Software reuse has long been recognized as a critical and widely studied topic in software engineering, offering substantial benefits in reducing development costs, improving software quality, and enhancing operational efficiency. This paradigm extends into deep learning through model reuse. Recently, model merging has emerged in the domain of large language models (LLMs) as a training-free approach that takes multiple task-specific models with the same architecture as source models, and merges them without retraining, enhancing model reuse within LLMs.
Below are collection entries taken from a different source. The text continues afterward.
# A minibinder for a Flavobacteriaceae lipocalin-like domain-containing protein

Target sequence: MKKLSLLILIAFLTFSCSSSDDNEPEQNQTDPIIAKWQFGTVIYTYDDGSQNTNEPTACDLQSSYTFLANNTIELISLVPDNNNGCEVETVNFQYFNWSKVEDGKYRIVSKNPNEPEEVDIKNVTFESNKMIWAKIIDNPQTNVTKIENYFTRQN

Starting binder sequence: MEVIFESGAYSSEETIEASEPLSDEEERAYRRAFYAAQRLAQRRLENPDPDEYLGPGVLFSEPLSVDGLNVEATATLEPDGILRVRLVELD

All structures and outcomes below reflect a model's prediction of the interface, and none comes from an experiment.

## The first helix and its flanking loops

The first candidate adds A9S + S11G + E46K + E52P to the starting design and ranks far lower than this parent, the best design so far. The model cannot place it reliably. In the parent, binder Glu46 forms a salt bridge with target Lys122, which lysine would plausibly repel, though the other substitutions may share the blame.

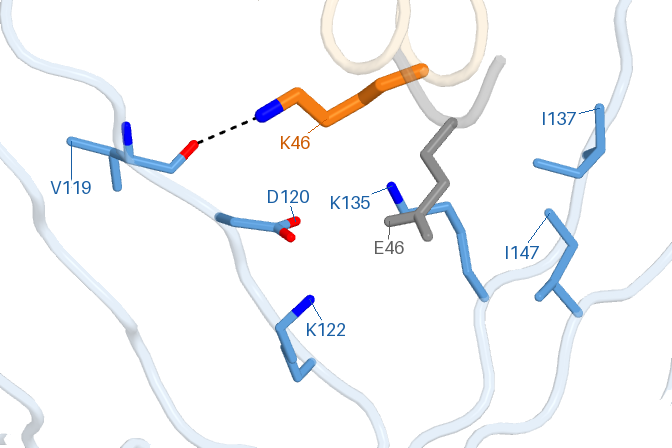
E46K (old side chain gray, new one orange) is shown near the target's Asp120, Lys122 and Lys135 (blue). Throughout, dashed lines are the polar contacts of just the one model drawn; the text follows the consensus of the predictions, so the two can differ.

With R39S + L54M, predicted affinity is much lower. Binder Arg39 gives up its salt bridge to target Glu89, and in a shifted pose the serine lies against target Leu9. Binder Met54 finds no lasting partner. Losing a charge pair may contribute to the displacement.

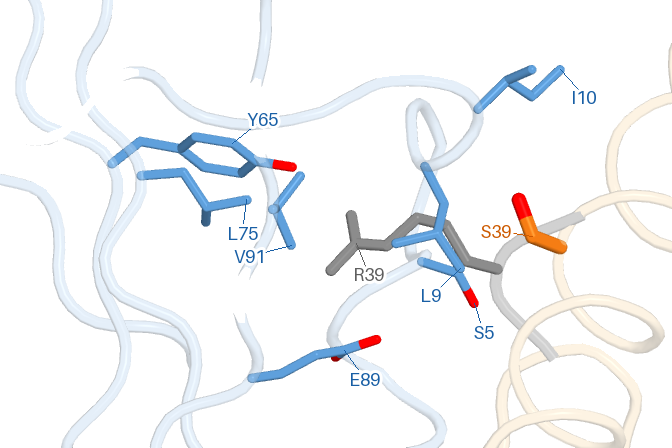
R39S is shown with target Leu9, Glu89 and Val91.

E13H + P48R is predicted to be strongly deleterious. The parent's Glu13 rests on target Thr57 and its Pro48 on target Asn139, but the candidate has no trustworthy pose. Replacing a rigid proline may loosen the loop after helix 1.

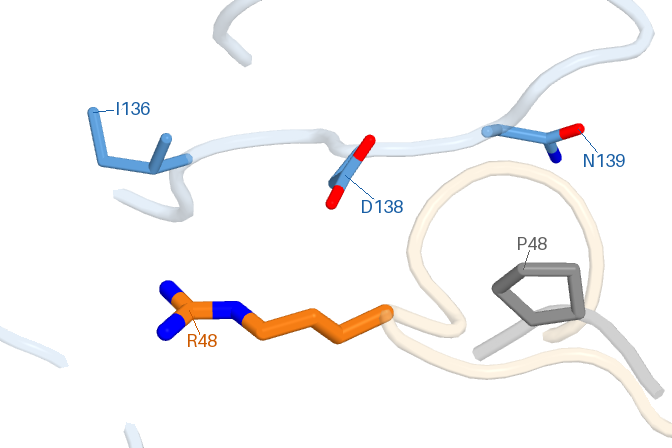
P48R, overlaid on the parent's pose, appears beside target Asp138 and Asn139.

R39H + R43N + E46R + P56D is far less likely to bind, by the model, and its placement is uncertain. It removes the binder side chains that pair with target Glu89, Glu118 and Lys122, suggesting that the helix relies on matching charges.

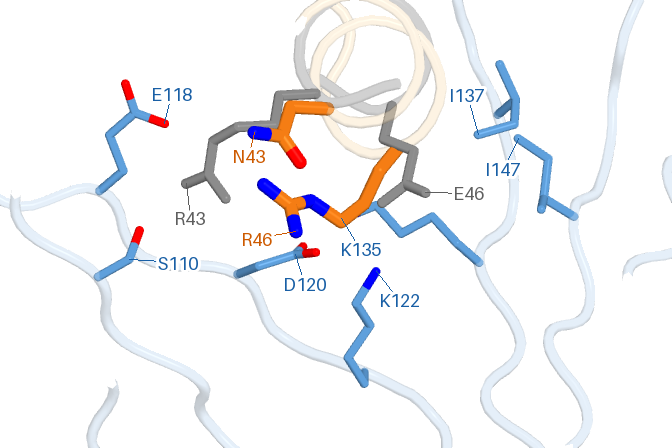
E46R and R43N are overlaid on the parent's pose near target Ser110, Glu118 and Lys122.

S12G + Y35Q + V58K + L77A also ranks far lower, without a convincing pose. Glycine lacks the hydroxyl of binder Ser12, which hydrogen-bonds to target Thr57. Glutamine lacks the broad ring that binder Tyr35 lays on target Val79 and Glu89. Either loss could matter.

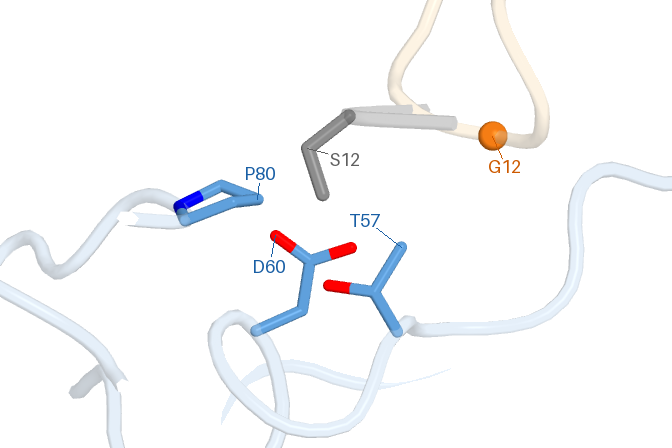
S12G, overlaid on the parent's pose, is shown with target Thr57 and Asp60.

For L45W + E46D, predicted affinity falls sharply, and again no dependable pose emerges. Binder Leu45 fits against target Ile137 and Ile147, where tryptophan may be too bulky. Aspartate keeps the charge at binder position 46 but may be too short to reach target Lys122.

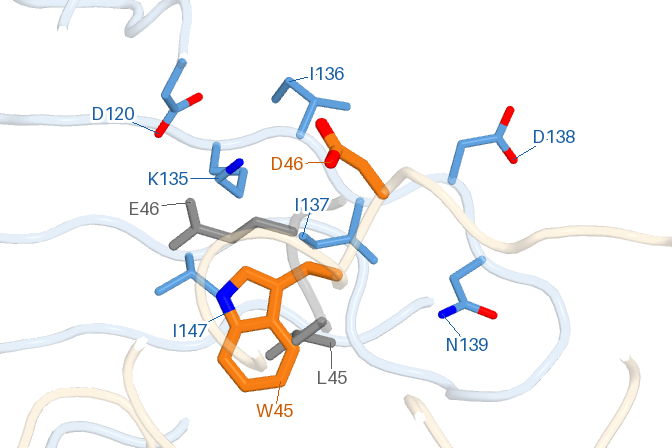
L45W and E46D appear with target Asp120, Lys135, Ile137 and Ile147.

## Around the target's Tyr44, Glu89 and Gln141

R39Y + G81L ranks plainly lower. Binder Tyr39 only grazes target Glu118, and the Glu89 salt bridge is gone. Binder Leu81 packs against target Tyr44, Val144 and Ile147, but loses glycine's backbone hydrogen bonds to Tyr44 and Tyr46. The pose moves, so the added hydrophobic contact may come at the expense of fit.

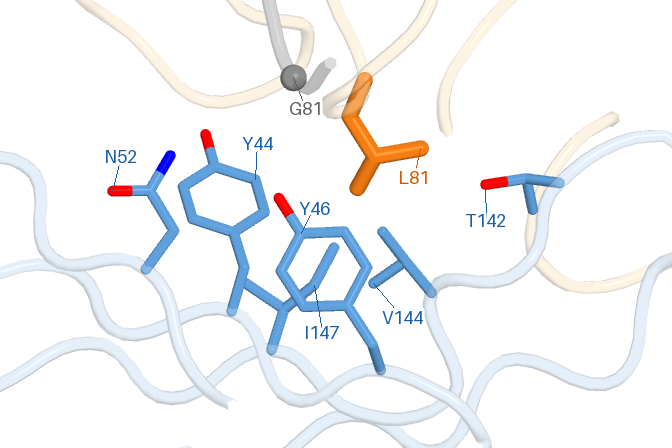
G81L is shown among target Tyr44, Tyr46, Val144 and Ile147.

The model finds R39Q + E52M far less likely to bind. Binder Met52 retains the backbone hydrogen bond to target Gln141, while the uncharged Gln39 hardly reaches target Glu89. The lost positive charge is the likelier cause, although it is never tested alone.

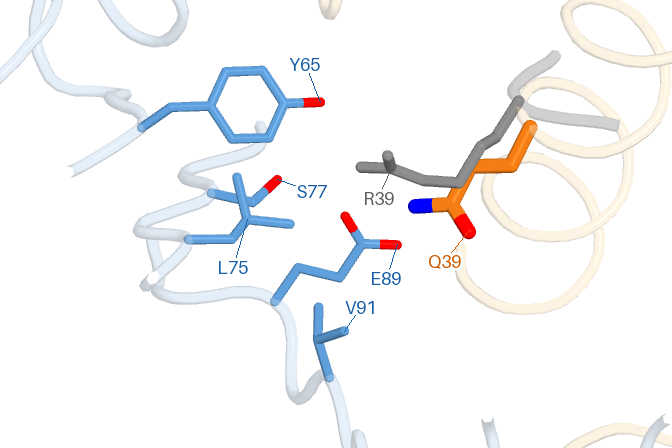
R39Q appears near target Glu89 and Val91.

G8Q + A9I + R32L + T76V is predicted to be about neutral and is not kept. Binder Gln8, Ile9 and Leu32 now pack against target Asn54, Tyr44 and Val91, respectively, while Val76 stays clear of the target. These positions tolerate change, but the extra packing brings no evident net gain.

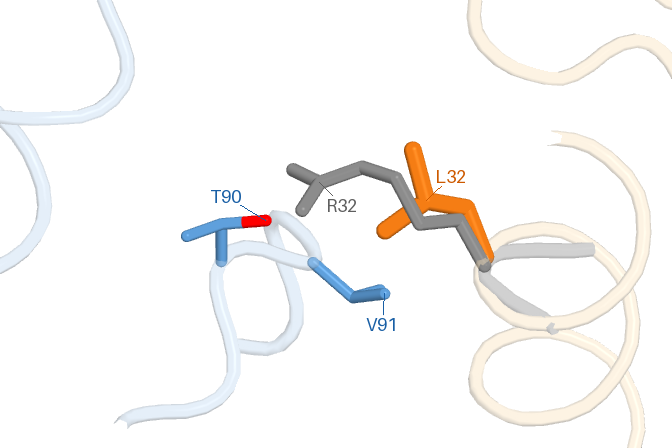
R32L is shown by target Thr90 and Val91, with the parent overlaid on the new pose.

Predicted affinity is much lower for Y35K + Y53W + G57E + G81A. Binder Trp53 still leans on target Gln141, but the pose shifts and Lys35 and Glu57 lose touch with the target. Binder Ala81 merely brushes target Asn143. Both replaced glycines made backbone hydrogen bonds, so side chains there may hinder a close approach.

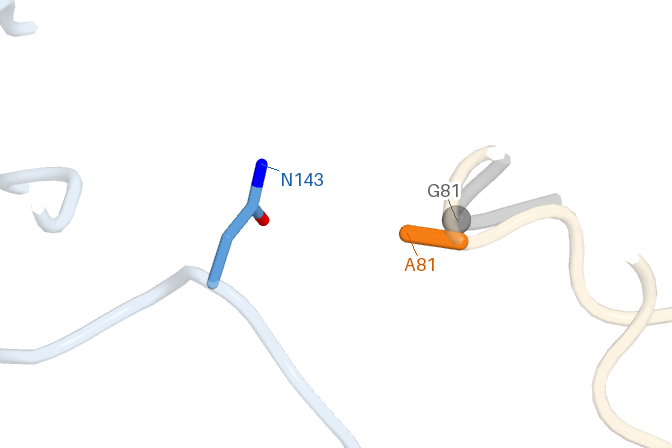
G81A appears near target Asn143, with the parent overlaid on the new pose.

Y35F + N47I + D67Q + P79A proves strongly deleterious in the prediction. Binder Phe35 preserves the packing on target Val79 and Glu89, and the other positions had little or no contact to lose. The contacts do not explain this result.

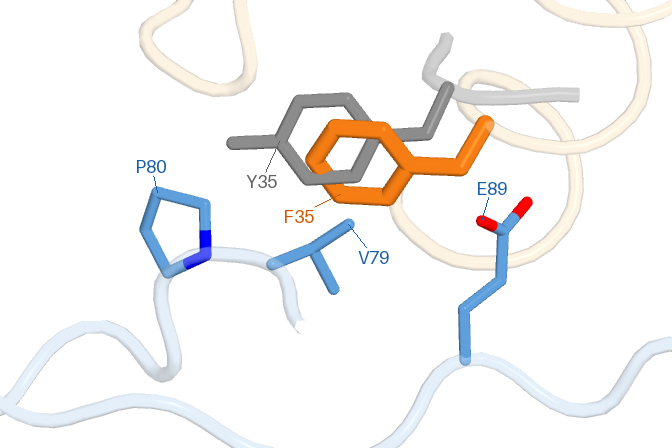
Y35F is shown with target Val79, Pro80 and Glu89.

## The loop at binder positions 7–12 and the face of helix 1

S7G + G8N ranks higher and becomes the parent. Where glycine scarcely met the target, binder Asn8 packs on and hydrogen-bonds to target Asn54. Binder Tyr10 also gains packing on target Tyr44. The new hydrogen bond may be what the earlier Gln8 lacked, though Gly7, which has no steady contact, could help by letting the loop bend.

However, no prior work has systematically investigated whether such an approach can be effectively applied to other deep learning models with different architectures across domains.

To bridge this gap, we present the first systematic study that evaluates five model merging techniques on three distinct model architectures across three domains, i.e. LLMs, image classification, and autonomous driving. Our findings reveal that directly applying existing model merging techniques leads to highly inconsistent results and falls notably short of their success within LLMs. Moreover, a single model merging technique often fails to handle the heterogeneous structural properties within a model, limiting its applicability on different model architectures across domains. Furthermore, the effectiveness of model merging techniques is highly sensitive to hyperparameter configurations, thereby constraining their potential for broader adoption.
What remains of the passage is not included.